Tool Response and Errors

The tool response will need to be embedded in a suitable prompt which contains the context of the request (what did the user request, which tool was selected and invoked with what data, and the response). This can be provided as a ‘conversational memory’ or part of the prompt that triggers the LLM once the tool completes execution.

Handling errors resulting from tool execution is also a critical issue. The error must be categorised into user-related, LLM-related or system-related, the simple concept being: is there any use in retrying after making a change to the request.

User-related errors require validating the parameters to ensure they are correct (e.g., account not found as user provided the incorrect account number).

LLM-related errors require the LLM to validate if the correct tool was used, data extracted from the user input and if the parameters were formatted correctly (e.g., incorrect data format). This can be done as a self-reflection step.

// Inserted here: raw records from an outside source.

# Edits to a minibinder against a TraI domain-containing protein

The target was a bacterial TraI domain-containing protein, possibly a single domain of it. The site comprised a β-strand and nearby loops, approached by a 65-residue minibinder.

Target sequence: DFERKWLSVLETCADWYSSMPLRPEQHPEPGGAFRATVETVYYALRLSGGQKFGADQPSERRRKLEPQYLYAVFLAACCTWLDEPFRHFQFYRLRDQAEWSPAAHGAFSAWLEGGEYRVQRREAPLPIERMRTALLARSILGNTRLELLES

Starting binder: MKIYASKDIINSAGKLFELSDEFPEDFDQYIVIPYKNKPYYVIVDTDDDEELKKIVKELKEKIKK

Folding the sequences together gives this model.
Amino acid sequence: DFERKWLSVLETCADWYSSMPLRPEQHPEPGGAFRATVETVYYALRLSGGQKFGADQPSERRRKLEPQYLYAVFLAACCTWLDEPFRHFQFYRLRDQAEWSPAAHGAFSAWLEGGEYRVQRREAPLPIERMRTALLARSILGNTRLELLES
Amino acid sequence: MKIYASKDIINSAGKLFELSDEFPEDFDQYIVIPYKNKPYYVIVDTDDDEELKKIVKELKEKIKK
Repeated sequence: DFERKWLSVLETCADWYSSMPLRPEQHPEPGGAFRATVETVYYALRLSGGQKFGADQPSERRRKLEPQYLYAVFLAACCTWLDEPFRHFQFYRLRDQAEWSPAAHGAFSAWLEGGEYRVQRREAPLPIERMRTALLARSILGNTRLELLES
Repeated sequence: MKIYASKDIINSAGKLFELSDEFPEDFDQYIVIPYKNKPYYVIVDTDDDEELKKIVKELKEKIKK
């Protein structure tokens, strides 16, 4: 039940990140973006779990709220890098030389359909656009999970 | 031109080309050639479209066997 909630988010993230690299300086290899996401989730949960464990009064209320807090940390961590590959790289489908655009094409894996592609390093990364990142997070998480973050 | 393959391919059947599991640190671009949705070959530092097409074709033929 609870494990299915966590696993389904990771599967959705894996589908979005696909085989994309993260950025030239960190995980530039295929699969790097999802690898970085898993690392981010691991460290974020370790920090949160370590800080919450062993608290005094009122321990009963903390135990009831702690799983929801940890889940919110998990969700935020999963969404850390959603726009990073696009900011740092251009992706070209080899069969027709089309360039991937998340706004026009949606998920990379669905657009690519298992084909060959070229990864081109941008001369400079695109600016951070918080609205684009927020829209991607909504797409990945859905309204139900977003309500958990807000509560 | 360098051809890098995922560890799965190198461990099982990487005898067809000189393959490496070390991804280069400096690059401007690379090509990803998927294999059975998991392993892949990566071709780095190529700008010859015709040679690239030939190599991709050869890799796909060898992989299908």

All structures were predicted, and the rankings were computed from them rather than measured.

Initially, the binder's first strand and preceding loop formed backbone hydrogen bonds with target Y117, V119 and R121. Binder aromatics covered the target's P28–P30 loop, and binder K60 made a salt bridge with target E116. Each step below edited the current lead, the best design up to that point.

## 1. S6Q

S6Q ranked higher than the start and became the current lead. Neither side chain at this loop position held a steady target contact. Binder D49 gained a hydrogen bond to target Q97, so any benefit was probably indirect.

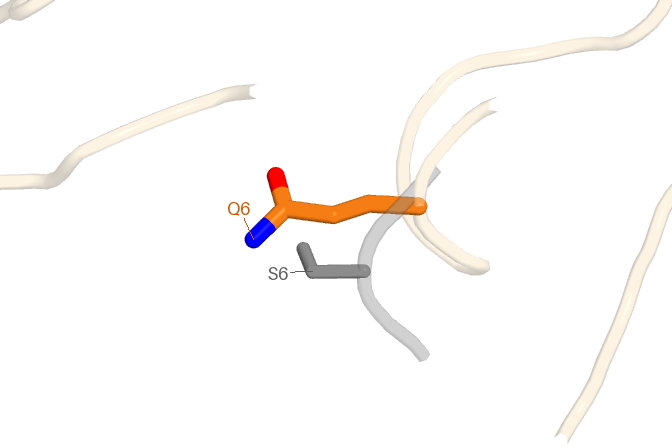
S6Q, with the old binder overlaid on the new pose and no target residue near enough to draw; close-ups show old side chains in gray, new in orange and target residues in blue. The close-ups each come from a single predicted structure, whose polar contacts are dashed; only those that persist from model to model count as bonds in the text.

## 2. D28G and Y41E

System-related errors require either a tool level retry or a hard stop with the appropriate error surfaced to the user and the conversation degraded gently (e.g., 404 errors). These are the most difficult to handle because there are unlikely to be automated methods for fixing especially in the timescales of that particular interaction. This would usually require a prioritised handoff to another system (e.g., non-AI web-app) or a human agent and impact future requests. Such issues should be detected ahead of time using periodic ‘test’ invocation (outside the conversational interaction) of the tool to ensure correct working.